Task brief
Look through the entries and count each line that includes the string "GDSL". Reply with the number alone.

(Entries taken from a collection)
- Opening Delimiter -
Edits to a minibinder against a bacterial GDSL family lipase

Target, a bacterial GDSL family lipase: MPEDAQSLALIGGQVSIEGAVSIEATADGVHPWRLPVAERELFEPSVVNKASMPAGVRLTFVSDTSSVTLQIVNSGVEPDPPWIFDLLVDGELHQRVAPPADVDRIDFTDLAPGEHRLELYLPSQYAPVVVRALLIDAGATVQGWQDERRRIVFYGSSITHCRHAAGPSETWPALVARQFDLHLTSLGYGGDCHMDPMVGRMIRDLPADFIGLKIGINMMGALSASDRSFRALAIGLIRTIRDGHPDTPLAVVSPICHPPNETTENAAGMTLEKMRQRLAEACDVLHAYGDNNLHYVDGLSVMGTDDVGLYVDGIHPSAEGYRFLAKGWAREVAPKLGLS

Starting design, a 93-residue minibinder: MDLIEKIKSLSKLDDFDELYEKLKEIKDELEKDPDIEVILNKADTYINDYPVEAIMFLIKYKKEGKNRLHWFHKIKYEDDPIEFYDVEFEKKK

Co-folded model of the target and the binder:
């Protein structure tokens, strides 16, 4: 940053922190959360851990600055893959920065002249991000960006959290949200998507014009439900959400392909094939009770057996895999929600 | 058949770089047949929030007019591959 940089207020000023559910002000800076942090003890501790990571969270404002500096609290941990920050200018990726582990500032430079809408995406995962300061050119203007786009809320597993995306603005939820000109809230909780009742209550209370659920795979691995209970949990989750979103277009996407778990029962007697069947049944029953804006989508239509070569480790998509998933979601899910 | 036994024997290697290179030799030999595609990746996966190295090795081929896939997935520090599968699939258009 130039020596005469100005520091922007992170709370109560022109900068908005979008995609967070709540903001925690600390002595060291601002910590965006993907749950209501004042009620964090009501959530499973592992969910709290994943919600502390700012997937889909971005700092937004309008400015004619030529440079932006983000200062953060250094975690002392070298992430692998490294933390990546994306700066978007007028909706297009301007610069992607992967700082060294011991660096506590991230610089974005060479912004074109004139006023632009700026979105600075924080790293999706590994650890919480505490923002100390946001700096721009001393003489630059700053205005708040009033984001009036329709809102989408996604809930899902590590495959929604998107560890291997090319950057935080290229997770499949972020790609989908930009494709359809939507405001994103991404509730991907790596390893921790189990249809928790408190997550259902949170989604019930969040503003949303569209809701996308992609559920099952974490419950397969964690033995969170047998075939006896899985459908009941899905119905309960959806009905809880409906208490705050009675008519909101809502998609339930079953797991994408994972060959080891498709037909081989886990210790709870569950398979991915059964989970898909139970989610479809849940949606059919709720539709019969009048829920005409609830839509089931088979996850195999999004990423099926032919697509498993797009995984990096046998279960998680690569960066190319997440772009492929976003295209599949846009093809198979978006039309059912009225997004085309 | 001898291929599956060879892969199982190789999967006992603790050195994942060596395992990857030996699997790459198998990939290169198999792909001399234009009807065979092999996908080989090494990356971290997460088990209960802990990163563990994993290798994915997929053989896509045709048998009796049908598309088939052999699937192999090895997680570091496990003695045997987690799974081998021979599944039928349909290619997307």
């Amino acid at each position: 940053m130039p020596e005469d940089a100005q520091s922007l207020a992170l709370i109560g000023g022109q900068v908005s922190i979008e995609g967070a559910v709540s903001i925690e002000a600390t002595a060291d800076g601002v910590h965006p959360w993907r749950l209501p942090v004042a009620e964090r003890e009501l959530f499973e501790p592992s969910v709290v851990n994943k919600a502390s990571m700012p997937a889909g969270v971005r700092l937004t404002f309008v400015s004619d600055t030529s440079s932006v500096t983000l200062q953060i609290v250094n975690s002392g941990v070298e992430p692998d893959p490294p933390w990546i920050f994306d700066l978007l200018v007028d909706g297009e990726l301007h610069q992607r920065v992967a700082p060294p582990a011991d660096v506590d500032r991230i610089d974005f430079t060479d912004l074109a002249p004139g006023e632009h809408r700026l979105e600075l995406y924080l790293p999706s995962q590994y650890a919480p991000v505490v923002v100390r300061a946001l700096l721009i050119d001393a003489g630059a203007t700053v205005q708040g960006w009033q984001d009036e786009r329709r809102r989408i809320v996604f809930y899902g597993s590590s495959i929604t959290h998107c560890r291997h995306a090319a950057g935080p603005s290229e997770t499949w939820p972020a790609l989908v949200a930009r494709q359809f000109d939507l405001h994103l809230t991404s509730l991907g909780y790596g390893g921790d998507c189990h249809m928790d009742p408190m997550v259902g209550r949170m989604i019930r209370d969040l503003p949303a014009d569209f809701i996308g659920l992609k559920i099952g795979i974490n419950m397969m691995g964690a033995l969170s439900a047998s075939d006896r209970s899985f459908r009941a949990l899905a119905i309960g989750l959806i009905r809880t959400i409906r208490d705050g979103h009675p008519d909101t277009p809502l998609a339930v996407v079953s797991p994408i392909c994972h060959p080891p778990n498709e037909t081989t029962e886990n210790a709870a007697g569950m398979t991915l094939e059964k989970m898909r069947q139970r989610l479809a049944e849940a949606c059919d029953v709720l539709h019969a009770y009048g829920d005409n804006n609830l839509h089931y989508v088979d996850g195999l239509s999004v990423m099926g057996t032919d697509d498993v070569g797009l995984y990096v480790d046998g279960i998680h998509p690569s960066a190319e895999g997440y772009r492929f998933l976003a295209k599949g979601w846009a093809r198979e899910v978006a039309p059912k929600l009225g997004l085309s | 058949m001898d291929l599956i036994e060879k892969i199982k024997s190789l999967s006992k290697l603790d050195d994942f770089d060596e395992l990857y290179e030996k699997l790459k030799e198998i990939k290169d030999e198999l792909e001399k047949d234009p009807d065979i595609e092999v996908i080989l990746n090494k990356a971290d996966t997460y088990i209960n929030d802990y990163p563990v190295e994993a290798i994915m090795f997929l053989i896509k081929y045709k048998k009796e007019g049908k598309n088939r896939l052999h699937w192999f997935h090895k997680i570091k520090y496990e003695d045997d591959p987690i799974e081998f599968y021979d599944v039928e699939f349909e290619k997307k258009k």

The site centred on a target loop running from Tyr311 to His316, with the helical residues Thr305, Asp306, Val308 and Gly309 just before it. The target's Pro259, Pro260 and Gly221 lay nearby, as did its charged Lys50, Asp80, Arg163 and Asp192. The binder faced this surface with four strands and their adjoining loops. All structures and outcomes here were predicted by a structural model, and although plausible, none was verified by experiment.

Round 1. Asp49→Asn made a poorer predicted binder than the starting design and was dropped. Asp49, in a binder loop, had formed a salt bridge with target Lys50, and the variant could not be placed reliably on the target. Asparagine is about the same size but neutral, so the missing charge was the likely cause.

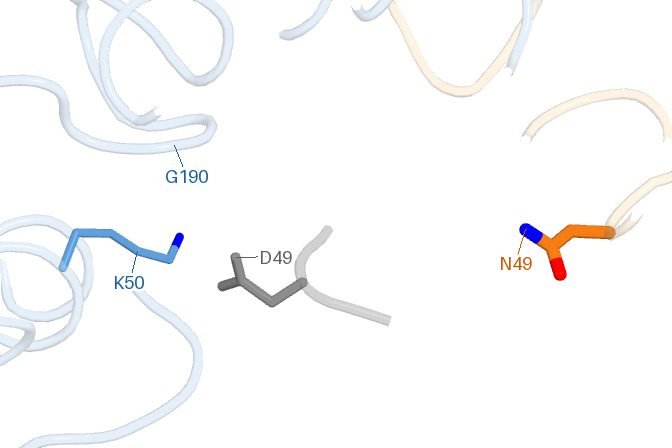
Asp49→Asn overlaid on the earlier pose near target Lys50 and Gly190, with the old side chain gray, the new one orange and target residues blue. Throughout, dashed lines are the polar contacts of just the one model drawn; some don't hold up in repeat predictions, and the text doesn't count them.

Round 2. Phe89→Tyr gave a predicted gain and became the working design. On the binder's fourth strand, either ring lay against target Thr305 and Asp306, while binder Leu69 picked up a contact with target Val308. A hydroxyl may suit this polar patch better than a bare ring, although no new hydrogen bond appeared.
- Closing Delimiter -
Response
2